THE RAVENNA FESTIVAL & RICCARDO MUTI 
BRING LIVE MUSIC BACK TO ITALY ON 21 JUNE
► Italy’s first public concerts since the country’s lockdown on 9 March
► This year’s re-imagined festival runs
from 21 June – 30 July with up to 40 open-air events performed in the city’s 15th century fortress,
Rocca Brancaleone for audiences of up to 250
► Riccardo Muti leads the Luigi Cherubini Youth Orchestra for the opening performance,
placing young artists centre stage
Sunday, 21 June 2020 at 9.30 pm CET
Rocca Brancaleone


Luigi Cherubini Youth Orchestra
Riccardo Muti 
conductor
Rosa Feola soprano

Scriabin
Rêverie Op. 24

Mozart
Exultate, jubilate motet in F major, K. 165
Et incarnatus est from the Mass in C minor, K. 427
Symphony no. 41 in C major, K. 551, “Jupiter”
The Ravenna Festival brings live concerts back to Italy for the first time since the start of the Covid-19 pandemic, offering much needed cultural hope from the country which suffered so badly at the outbreak of the current crisis.
With a re-imagined programme, featuring up to 40 events between 21 June and 30 July, the 31st edition of the Ravenna Festival will be launched with an open-air concert led by Riccardo Muti in the city’s 15th century fortress, Rocca Brancaleone. The full list of new programming for this year’s festival will be announced shortly.
Riccardo Muti and the Luigi Cherubini Youth Orchestra
photo credit: Silvia Lelli
For the opening concert Riccardo Muti will be joined by over 60 members of the Luigi Cherubini Youth Orchestra and soloist Rosa Feola. All regulations on social distancing will be followed for the safety of the artists, staff and 250 members of the audience – for the latter masks, as well as a staggered access system, will be mandatory.
Alongside its usual programmes of international guest artists, the Ravenna Festival has always made a point of engaging and supporting the next generation of musicians and, as it is young artists whose livelihoods have been most severely threatened during the pandemic, the festival wanted to ensure that they would be the first to be offered engagements to play. As a result the Luigi Cherubini Youth Orchestra, which was created by Riccardo Muti in 2004 as a training ground for young Italian professional musicians under the age of 30, will perform five different programmes this summer.

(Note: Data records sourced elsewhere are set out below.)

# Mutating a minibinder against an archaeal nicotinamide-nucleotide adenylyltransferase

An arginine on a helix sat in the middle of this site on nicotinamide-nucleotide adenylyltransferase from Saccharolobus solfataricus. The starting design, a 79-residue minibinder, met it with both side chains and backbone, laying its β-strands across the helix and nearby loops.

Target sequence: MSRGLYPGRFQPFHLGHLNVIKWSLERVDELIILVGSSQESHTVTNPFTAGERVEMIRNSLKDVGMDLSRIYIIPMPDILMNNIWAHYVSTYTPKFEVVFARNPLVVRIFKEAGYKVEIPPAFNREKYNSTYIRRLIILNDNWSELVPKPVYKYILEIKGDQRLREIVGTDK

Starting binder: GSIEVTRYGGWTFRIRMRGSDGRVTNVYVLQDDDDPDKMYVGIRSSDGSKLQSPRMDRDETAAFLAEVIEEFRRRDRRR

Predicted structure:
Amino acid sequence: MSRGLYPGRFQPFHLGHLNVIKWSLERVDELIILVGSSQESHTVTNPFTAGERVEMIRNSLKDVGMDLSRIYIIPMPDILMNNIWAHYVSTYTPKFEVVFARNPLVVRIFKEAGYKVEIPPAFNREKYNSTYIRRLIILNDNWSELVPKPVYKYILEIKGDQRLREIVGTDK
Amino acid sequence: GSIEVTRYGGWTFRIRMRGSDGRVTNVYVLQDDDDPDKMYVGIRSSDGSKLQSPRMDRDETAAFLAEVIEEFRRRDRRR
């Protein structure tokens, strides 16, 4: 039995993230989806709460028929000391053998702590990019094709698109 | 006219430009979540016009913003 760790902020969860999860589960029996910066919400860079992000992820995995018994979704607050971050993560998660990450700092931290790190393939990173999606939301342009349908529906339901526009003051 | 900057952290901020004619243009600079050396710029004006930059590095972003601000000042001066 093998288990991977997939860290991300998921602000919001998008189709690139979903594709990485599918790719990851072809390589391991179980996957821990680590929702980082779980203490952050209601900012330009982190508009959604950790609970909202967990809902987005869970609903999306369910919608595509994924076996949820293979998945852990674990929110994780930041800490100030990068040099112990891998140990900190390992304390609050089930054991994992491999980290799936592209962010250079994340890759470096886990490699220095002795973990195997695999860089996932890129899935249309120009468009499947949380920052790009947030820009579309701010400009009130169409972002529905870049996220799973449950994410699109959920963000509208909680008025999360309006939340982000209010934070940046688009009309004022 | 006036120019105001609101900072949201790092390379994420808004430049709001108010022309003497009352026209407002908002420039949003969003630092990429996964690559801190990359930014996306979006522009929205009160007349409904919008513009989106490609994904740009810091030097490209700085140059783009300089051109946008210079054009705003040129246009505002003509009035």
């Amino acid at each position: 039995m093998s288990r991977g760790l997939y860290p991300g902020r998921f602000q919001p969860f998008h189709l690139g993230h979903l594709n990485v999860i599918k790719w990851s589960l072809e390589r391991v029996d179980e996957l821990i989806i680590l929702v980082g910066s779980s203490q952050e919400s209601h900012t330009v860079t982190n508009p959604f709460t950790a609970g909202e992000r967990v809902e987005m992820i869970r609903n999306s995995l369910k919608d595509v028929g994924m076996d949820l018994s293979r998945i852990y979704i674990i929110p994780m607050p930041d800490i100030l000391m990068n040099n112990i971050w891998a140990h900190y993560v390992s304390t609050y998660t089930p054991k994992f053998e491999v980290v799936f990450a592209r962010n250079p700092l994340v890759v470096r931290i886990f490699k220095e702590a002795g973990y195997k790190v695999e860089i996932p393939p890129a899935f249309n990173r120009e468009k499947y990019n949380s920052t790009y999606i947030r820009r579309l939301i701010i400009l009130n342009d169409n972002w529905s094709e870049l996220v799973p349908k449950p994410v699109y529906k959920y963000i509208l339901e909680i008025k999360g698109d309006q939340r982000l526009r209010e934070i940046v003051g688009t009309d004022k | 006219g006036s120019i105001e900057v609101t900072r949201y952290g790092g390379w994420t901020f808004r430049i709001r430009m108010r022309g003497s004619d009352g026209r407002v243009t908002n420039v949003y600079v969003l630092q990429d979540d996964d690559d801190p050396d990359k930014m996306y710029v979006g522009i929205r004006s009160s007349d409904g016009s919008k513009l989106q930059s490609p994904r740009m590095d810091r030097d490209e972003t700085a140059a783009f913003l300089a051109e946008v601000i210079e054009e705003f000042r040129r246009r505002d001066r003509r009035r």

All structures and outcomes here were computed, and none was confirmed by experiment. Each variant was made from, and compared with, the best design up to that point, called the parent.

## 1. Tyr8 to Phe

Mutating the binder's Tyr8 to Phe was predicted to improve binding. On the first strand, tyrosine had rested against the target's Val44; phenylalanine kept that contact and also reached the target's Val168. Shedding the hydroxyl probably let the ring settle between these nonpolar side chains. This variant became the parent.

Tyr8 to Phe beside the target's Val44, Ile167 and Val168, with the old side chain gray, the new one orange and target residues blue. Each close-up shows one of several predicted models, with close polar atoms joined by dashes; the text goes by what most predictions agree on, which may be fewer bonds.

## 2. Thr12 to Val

The Ravenna Festival was founded by Cristina Mazzavillani Muti in 1990 and its very first concert took place in Rocca Brancaleone conducted by Riccardo Muti. Returning to the same venue almost 30 years to the day under very different and extraordinary circumstances will be an important and emotional moment for all Italians, not least for the close-knit Ravenna community, for whom the festival has played an integral role in their lives.

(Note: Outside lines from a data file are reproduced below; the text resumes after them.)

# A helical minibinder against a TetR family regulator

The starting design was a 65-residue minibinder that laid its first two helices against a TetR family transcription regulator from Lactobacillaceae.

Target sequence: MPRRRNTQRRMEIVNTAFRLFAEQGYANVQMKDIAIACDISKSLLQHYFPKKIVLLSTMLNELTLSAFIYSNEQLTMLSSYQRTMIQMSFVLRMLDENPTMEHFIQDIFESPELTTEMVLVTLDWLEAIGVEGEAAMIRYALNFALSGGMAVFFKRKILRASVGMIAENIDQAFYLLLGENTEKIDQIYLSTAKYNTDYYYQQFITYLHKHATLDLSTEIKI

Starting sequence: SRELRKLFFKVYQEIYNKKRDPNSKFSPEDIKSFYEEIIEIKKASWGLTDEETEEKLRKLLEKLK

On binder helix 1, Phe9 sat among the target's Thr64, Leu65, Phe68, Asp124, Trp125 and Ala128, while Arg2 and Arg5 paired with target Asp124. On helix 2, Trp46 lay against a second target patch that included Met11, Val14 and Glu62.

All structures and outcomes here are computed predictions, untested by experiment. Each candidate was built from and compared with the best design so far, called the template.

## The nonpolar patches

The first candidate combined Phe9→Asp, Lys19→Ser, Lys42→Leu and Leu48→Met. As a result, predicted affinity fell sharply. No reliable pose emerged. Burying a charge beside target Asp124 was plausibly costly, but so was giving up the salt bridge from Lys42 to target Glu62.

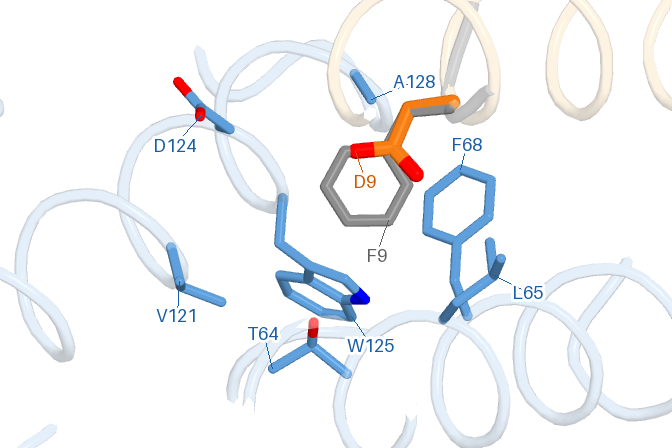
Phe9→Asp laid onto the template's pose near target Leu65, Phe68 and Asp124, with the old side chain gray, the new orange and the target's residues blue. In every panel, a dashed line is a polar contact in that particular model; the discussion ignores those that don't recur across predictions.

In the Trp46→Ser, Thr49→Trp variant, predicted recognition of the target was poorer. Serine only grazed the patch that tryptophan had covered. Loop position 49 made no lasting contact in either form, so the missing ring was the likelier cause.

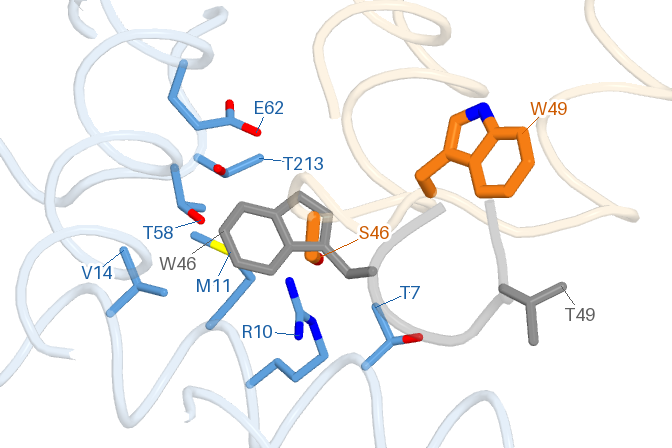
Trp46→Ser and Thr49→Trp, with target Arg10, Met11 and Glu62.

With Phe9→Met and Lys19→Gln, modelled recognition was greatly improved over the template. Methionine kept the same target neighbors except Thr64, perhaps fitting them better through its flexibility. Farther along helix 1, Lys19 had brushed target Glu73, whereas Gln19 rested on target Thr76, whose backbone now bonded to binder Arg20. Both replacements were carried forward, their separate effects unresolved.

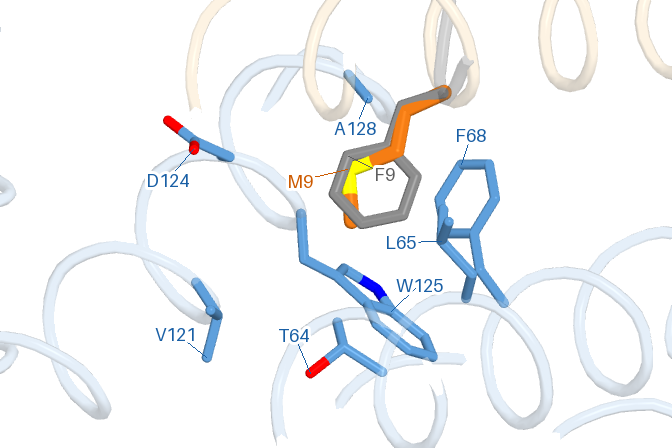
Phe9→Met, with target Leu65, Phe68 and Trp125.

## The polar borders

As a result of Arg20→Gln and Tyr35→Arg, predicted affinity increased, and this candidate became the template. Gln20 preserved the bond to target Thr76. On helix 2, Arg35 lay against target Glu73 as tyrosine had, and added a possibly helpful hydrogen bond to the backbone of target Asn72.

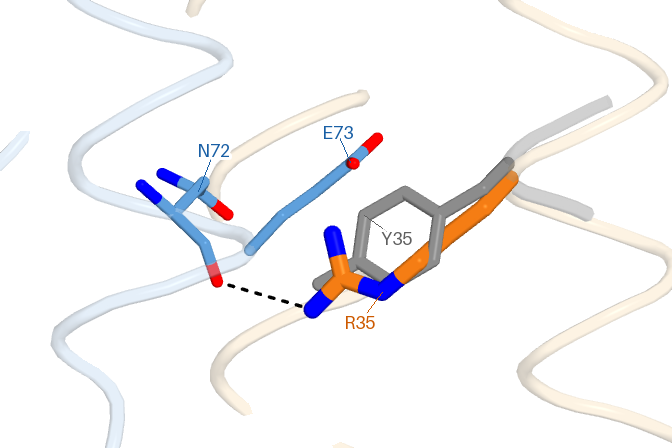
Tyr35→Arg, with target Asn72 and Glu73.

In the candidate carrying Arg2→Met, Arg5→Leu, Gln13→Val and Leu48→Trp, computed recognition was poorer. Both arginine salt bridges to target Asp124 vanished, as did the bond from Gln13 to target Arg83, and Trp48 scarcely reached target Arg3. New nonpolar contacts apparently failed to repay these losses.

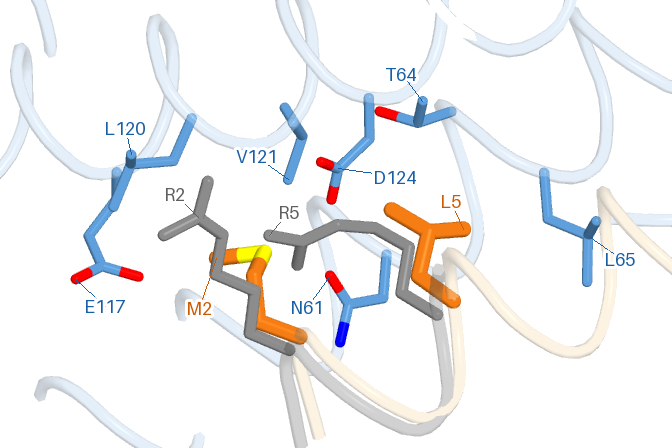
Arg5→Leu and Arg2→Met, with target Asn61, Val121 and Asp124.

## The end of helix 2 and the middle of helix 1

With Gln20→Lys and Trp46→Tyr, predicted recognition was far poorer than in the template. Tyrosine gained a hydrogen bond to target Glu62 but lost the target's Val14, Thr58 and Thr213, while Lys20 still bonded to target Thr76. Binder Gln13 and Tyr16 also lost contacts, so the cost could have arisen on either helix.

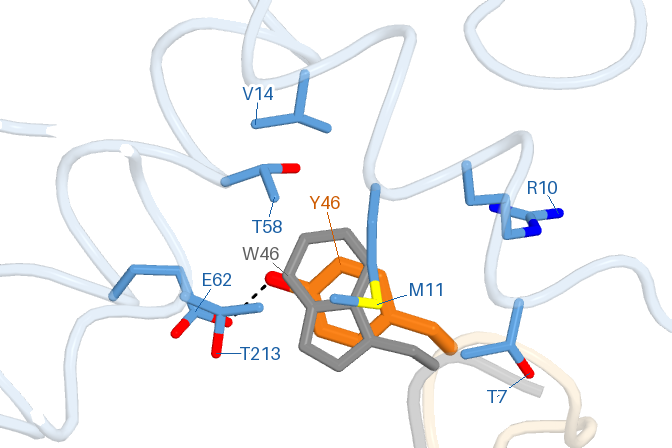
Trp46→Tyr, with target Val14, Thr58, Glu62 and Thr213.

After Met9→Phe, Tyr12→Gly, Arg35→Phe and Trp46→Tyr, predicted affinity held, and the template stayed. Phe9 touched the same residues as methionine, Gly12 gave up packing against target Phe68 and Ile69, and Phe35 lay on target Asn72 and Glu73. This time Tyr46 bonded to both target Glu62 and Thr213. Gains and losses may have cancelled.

The 2021 Ravenna Festival is already in planning and it is hoped that audiences from across Italy and the world will be able to return to enjoy music, theatre, opera, dance and much more in one of the country’s most beautiful and friendly cities. At the heart of the 2021 festival programming will be a celebration of Ravenna’s most famous honorary citizen – Dante Alighieri, who lived and died in Ravenna in 1321.